### Instructions for the task
In the listing that follows, count the lines that include "site", and answer with the total alone.

### The data
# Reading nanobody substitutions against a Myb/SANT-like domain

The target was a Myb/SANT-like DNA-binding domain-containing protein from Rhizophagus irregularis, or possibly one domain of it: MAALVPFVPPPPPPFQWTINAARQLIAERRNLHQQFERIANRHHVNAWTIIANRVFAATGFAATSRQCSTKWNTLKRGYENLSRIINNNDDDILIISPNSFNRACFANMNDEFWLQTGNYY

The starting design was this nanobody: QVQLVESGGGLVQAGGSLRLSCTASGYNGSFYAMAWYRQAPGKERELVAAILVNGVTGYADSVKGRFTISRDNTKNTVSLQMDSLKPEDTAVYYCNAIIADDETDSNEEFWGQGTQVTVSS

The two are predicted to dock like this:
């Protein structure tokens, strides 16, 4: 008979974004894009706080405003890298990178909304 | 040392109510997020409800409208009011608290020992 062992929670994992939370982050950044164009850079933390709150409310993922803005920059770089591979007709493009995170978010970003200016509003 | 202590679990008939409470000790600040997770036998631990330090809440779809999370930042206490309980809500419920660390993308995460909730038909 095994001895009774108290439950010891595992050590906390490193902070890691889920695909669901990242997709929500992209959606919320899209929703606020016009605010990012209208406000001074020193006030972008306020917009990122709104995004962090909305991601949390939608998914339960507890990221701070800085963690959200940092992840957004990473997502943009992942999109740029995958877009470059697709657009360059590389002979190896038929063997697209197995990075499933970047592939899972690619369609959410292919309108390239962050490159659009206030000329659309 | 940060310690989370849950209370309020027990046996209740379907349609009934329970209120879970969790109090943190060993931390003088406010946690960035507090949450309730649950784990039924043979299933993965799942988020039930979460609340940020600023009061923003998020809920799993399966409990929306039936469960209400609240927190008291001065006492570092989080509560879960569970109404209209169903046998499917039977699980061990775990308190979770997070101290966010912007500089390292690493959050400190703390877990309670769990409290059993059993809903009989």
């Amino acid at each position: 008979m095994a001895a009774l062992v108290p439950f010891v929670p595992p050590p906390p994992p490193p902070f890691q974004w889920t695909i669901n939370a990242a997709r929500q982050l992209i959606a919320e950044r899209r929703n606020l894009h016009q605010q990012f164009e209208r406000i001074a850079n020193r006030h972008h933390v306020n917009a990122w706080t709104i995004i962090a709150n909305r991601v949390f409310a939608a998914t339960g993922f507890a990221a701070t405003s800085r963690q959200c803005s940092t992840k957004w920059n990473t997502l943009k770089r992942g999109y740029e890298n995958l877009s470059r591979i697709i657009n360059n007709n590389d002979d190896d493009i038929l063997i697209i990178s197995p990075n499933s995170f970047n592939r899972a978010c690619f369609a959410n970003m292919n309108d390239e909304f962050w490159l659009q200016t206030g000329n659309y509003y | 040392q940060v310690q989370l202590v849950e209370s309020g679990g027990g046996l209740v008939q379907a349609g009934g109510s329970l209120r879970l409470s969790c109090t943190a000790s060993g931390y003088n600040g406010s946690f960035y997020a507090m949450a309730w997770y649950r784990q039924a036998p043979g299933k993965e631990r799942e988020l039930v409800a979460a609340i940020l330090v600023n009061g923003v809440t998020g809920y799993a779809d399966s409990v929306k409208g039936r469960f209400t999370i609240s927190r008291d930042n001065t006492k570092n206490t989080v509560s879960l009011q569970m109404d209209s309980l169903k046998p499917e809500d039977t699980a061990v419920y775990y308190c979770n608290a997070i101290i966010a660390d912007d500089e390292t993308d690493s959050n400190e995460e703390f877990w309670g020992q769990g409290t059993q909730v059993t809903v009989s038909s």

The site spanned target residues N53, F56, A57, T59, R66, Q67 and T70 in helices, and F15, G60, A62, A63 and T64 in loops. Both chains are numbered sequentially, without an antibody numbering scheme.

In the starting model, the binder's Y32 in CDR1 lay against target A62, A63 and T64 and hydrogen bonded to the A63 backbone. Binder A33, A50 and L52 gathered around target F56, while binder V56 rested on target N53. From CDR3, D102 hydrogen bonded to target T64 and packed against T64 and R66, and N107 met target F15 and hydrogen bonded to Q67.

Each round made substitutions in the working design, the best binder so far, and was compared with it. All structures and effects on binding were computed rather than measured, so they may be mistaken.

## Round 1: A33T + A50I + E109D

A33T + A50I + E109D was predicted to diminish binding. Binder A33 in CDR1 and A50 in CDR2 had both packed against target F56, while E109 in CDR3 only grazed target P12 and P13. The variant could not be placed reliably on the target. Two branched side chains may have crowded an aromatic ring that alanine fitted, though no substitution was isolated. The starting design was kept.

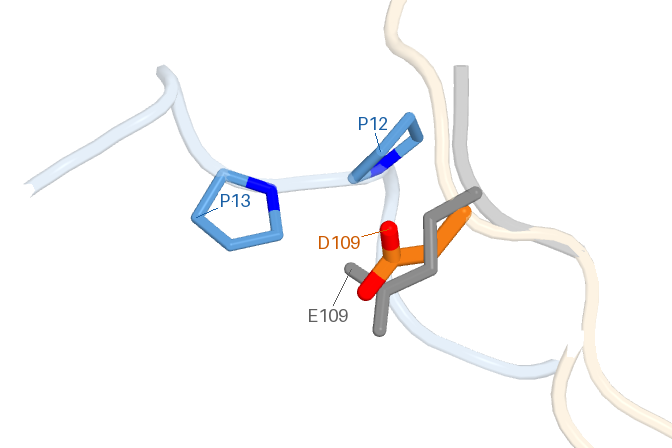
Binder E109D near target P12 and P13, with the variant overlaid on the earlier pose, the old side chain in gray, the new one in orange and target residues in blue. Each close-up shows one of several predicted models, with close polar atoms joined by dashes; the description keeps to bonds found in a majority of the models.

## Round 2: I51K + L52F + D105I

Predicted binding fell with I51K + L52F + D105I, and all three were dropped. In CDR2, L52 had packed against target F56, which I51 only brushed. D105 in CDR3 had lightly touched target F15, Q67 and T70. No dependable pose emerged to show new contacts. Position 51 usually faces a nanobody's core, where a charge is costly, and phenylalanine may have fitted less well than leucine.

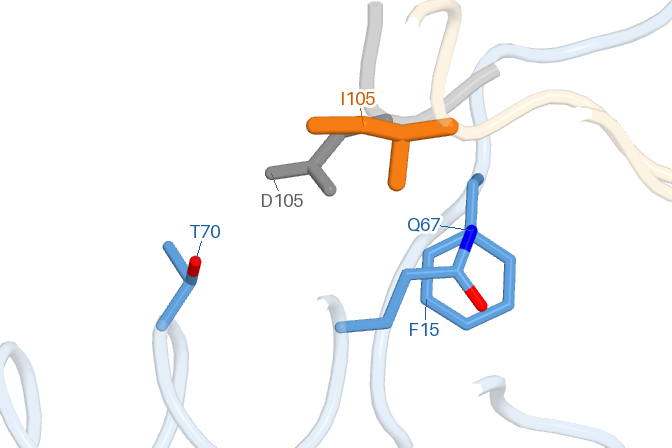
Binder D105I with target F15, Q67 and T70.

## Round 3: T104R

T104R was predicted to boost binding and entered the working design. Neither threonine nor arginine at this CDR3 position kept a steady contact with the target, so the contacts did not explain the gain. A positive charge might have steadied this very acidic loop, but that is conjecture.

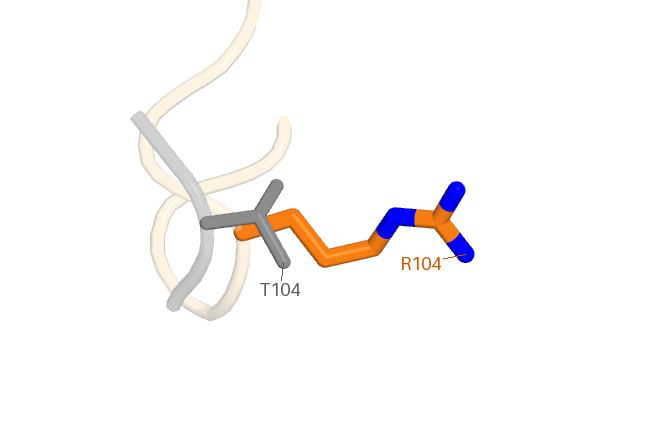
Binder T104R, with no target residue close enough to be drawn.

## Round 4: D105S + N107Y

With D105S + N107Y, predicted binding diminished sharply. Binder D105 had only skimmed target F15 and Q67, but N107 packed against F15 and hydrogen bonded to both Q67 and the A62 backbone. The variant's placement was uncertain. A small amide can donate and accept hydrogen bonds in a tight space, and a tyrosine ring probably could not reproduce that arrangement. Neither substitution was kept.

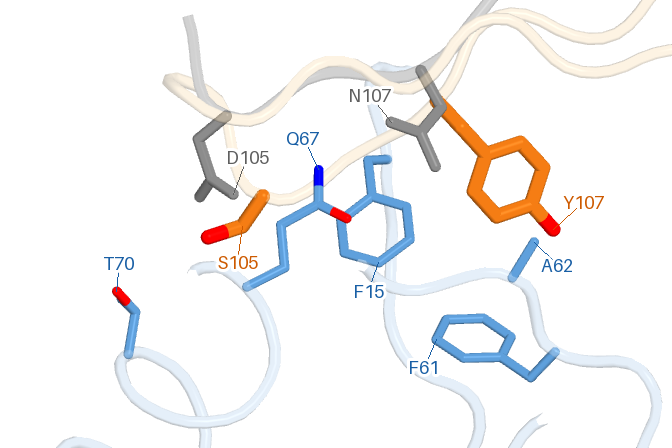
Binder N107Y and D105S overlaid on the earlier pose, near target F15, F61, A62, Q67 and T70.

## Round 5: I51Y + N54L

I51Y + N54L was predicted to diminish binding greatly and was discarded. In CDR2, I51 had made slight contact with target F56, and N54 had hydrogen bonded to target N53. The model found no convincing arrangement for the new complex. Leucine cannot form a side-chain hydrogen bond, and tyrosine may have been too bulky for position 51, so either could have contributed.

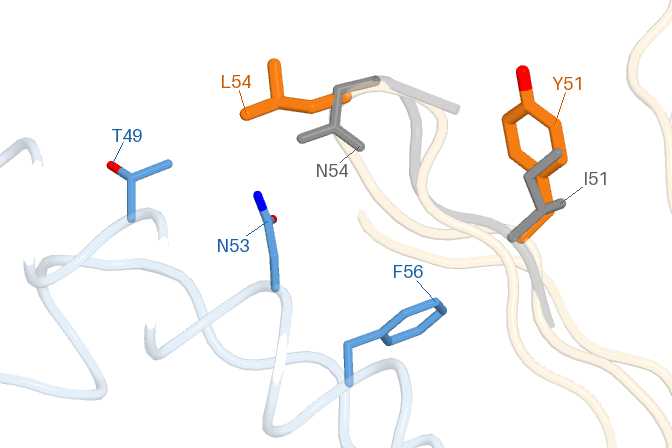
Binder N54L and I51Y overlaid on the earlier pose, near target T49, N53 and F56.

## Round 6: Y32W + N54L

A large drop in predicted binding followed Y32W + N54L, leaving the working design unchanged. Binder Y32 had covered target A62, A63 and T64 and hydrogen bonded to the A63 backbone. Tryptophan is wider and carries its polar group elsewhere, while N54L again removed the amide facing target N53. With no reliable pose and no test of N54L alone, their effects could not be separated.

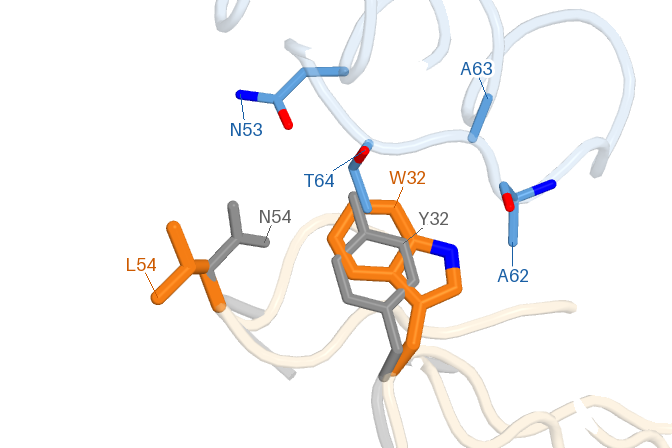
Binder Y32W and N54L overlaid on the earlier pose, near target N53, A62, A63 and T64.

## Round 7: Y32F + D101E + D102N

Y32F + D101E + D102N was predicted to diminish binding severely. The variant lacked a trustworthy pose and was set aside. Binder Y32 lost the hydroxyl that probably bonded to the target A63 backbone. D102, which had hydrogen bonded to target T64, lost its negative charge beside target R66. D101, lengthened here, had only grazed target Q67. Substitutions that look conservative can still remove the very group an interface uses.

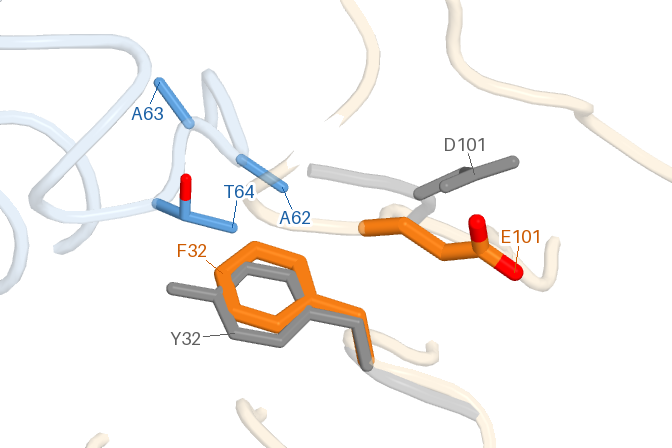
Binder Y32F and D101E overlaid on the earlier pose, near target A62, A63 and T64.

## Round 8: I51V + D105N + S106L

* * *

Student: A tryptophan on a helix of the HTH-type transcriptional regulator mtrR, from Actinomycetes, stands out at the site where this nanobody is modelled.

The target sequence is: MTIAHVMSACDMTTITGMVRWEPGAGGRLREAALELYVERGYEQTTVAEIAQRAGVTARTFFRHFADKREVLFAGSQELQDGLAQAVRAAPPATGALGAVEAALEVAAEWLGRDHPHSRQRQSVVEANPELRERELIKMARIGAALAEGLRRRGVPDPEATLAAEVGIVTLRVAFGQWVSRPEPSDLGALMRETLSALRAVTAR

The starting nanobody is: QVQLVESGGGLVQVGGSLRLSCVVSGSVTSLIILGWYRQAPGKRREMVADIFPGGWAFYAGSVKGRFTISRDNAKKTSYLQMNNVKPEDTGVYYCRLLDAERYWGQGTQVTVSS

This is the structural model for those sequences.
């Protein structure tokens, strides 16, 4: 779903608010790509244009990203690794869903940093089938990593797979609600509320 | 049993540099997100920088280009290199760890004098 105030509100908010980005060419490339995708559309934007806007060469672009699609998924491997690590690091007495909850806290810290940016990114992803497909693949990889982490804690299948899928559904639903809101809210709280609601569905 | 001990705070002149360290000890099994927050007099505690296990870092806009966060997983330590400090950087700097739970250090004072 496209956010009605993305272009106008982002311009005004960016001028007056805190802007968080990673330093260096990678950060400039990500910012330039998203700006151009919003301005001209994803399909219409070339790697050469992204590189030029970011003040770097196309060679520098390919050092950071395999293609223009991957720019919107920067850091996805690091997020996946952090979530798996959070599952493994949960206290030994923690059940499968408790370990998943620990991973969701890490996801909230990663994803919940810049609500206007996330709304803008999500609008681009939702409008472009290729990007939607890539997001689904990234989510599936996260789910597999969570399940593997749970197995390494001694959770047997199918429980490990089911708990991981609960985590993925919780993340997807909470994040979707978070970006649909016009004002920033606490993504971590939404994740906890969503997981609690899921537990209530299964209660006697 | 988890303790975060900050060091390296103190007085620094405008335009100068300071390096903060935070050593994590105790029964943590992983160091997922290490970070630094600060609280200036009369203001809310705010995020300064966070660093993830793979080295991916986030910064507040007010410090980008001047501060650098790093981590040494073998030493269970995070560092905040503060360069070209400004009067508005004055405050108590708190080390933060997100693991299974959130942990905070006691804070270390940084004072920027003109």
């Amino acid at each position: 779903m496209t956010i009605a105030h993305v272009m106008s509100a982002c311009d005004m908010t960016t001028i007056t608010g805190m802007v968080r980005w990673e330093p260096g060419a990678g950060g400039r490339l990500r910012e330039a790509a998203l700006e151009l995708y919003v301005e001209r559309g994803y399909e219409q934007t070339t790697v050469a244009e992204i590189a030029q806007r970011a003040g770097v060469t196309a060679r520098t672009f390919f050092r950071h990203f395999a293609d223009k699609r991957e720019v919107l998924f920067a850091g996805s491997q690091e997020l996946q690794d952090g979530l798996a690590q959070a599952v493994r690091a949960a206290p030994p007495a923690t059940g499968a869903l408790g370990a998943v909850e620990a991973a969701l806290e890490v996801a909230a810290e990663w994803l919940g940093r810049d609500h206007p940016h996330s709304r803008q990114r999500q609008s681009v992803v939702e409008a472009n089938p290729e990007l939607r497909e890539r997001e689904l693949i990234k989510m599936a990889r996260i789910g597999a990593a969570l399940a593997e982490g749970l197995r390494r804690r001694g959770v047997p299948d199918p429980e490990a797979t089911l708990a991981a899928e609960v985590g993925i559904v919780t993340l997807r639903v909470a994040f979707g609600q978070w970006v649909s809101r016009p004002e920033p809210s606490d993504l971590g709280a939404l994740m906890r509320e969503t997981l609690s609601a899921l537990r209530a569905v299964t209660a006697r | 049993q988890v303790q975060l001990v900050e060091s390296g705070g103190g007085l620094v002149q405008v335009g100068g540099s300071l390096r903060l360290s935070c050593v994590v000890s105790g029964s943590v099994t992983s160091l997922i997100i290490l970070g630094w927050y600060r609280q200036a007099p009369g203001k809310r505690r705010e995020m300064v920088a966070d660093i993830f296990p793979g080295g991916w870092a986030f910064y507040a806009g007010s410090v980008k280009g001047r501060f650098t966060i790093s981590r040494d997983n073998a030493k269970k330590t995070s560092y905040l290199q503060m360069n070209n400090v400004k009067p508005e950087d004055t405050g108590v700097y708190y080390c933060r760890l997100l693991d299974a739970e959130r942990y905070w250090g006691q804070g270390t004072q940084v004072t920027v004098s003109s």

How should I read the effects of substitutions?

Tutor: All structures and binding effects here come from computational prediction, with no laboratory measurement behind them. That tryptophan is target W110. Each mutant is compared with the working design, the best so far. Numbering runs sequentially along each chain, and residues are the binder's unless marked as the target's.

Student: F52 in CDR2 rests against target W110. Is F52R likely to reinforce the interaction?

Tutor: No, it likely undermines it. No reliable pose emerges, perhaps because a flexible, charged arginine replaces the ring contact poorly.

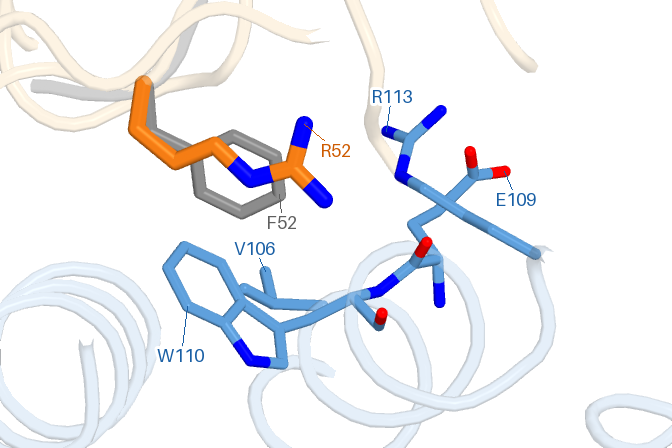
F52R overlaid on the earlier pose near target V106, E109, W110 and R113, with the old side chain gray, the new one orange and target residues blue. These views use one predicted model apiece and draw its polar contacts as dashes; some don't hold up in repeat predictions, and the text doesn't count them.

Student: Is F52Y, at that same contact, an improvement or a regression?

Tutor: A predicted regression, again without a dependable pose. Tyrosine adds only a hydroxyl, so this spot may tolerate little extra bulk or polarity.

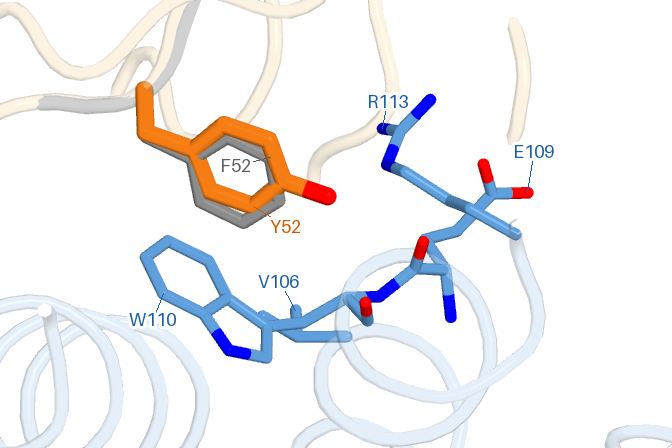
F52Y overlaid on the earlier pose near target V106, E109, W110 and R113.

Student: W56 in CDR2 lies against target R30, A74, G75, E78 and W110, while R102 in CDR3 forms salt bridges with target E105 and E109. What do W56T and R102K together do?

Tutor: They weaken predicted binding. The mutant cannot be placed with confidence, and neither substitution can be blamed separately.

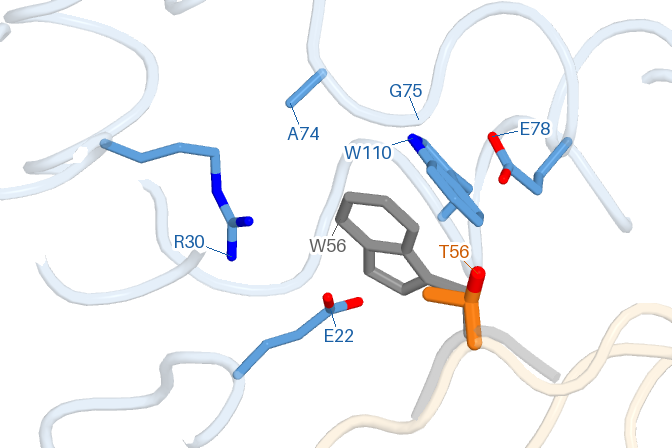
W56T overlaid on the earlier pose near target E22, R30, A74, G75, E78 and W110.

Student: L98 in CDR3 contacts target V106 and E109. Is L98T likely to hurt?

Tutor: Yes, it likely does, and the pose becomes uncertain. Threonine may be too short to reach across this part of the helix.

### Answer space
2